* [Information]
-=-=-

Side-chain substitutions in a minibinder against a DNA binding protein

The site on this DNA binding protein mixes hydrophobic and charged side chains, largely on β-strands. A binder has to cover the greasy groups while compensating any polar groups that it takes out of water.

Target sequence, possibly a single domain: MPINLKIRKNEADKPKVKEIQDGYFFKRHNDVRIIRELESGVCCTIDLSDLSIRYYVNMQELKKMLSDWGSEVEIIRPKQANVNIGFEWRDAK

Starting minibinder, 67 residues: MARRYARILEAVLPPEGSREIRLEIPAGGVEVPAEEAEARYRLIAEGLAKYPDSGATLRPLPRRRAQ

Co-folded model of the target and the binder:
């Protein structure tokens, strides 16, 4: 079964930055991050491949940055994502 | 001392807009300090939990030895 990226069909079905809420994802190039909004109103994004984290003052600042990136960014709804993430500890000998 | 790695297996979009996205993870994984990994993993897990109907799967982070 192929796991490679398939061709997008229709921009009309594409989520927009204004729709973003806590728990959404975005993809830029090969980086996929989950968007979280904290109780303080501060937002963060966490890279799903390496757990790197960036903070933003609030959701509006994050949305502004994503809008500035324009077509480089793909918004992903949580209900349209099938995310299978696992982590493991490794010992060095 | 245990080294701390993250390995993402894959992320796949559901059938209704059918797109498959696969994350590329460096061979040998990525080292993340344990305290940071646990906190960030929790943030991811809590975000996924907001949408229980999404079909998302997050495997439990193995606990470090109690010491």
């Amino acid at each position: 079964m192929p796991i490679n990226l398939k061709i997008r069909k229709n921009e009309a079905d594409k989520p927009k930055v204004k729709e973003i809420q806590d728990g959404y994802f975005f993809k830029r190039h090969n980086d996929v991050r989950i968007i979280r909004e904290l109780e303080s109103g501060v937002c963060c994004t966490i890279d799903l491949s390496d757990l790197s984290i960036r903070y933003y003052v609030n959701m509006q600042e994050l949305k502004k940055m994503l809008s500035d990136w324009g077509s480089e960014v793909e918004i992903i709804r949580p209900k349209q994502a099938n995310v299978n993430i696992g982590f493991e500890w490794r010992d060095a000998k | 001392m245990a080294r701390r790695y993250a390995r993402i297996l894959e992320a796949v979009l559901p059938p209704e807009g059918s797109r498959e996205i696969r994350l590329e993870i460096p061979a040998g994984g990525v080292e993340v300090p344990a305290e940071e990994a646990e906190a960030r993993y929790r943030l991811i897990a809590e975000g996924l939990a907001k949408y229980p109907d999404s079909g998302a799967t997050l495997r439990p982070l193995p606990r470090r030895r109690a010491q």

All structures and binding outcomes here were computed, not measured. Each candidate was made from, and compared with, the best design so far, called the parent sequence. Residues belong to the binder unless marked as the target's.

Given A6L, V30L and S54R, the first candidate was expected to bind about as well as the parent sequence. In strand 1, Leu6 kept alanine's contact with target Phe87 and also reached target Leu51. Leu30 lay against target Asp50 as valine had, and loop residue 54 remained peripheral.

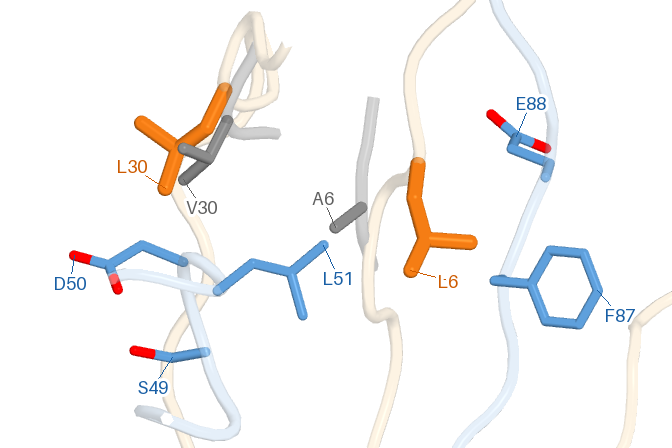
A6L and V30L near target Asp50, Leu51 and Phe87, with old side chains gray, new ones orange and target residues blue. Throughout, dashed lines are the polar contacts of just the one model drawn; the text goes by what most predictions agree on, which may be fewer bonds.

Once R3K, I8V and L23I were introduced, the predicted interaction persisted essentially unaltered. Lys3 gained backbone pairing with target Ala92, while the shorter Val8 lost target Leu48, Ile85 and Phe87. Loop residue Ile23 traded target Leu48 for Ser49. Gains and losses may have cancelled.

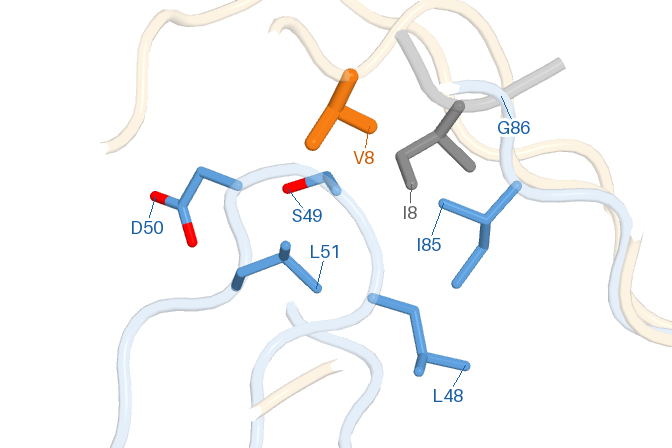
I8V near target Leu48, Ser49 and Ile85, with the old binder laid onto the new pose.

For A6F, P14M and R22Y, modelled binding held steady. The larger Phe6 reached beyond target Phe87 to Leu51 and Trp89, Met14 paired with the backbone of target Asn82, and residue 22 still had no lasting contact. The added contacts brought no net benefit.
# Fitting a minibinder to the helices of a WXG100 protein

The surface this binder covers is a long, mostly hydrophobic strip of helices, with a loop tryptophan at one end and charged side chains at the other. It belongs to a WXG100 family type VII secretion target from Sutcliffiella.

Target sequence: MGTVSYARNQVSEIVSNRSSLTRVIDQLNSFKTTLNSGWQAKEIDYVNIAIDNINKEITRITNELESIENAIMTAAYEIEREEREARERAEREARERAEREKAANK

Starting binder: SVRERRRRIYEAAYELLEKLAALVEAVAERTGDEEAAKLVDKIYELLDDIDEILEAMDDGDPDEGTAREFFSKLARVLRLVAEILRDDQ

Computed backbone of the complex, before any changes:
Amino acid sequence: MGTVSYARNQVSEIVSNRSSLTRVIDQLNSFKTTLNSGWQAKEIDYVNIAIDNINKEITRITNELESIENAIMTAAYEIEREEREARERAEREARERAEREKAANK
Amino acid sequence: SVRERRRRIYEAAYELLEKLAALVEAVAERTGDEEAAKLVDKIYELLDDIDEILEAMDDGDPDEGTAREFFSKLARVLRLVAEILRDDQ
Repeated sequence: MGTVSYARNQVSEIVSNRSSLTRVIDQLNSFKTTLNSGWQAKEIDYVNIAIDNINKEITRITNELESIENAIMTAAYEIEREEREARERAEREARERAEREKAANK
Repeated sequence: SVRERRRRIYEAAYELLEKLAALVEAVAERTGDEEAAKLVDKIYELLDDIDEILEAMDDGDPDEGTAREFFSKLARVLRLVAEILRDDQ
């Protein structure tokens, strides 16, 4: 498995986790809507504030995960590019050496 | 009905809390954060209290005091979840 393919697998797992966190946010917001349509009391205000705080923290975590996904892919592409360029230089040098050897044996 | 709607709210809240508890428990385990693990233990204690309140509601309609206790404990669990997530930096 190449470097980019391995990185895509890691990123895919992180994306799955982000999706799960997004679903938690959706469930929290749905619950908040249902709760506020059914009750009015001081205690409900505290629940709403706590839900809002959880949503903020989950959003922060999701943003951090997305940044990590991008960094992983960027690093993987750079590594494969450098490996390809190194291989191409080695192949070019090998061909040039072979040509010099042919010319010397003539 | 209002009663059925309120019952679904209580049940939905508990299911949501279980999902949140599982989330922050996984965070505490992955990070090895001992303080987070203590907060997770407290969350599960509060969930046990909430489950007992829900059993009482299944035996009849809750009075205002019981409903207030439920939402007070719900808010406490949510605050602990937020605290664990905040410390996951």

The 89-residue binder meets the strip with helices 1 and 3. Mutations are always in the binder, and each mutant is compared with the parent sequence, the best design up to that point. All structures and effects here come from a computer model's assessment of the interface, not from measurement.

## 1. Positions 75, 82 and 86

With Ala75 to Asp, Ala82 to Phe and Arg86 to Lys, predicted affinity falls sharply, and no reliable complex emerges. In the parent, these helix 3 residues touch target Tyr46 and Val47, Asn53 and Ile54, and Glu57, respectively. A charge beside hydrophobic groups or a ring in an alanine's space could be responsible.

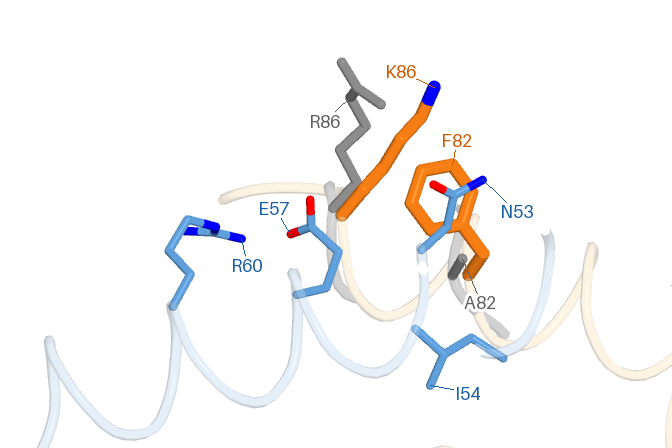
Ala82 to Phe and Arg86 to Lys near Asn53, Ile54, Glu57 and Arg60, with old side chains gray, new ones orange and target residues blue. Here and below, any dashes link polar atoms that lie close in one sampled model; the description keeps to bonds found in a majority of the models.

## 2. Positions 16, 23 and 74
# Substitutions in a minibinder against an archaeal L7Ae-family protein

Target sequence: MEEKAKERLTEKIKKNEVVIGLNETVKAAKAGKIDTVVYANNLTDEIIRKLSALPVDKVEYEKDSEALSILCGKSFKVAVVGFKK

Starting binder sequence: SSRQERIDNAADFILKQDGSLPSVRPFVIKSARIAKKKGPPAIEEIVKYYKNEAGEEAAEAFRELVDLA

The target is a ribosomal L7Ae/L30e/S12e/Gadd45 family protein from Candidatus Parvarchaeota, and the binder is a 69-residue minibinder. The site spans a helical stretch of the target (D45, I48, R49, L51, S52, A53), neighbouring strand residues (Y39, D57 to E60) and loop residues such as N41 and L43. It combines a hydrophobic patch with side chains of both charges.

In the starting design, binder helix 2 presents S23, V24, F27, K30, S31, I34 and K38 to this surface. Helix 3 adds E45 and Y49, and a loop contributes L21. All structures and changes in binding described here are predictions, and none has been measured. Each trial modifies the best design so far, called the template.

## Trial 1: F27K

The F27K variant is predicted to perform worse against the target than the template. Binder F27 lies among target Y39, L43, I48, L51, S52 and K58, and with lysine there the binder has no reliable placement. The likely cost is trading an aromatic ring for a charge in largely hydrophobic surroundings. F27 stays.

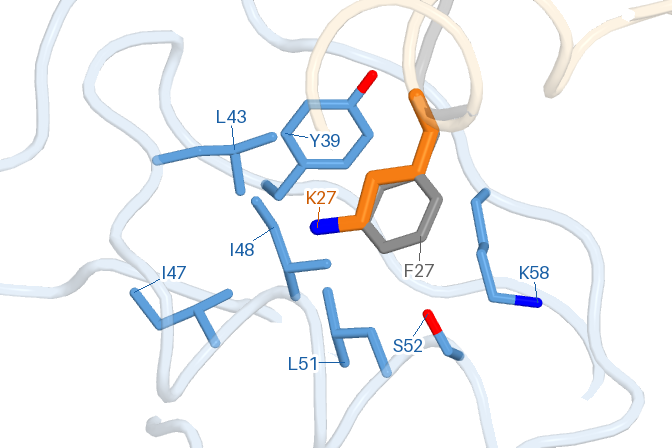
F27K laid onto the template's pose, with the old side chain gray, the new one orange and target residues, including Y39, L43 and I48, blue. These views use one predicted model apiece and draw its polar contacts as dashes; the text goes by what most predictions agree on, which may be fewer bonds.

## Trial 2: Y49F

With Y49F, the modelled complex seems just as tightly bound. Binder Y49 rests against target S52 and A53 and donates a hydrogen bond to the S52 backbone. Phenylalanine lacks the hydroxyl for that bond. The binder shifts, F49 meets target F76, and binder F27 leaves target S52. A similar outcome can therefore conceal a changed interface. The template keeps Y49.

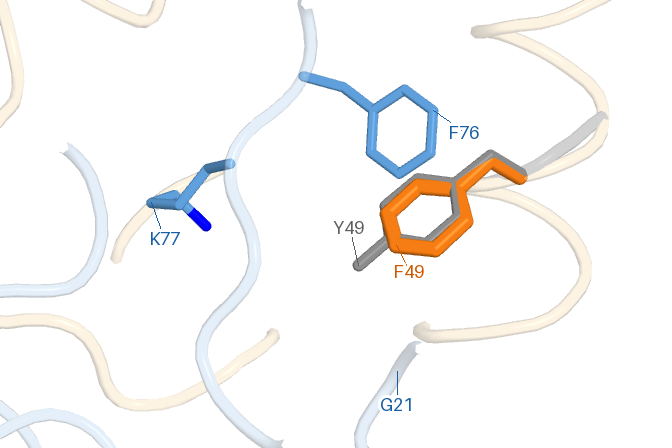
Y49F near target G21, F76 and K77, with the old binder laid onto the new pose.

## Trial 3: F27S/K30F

-=-=-

* [Task details]
Reproduce every line in the records above that contains the word "SVRERRRRIYEAAYELLEKLAALVEAVAERTGDEEAAKLVDKIYELLDDIDEILEAMDDGDPDEGTAREFFSKLARVLRLVAEILRDDQ".

* [Written response]
Starting binder: SVRERRRRIYEAAYELLEKLAALVEAVAERTGDEEAAKLVDKIYELLDDIDEILEAMDDGDPDEGTAREFFSKLARVLRLVAEILRDDQ
Amino acid sequence: SVRERRRRIYEAAYELLEKLAALVEAVAERTGDEEAAKLVDKIYELLDDIDEILEAMDDGDPDEGTAREFFSKLARVLRLVAEILRDDQ
Repeated sequence: SVRERRRRIYEAAYELLEKLAALVEAVAERTGDEEAAKLVDKIYELLDDIDEILEAMDDGDPDEGTAREFFSKLARVLRLVAEILRDDQ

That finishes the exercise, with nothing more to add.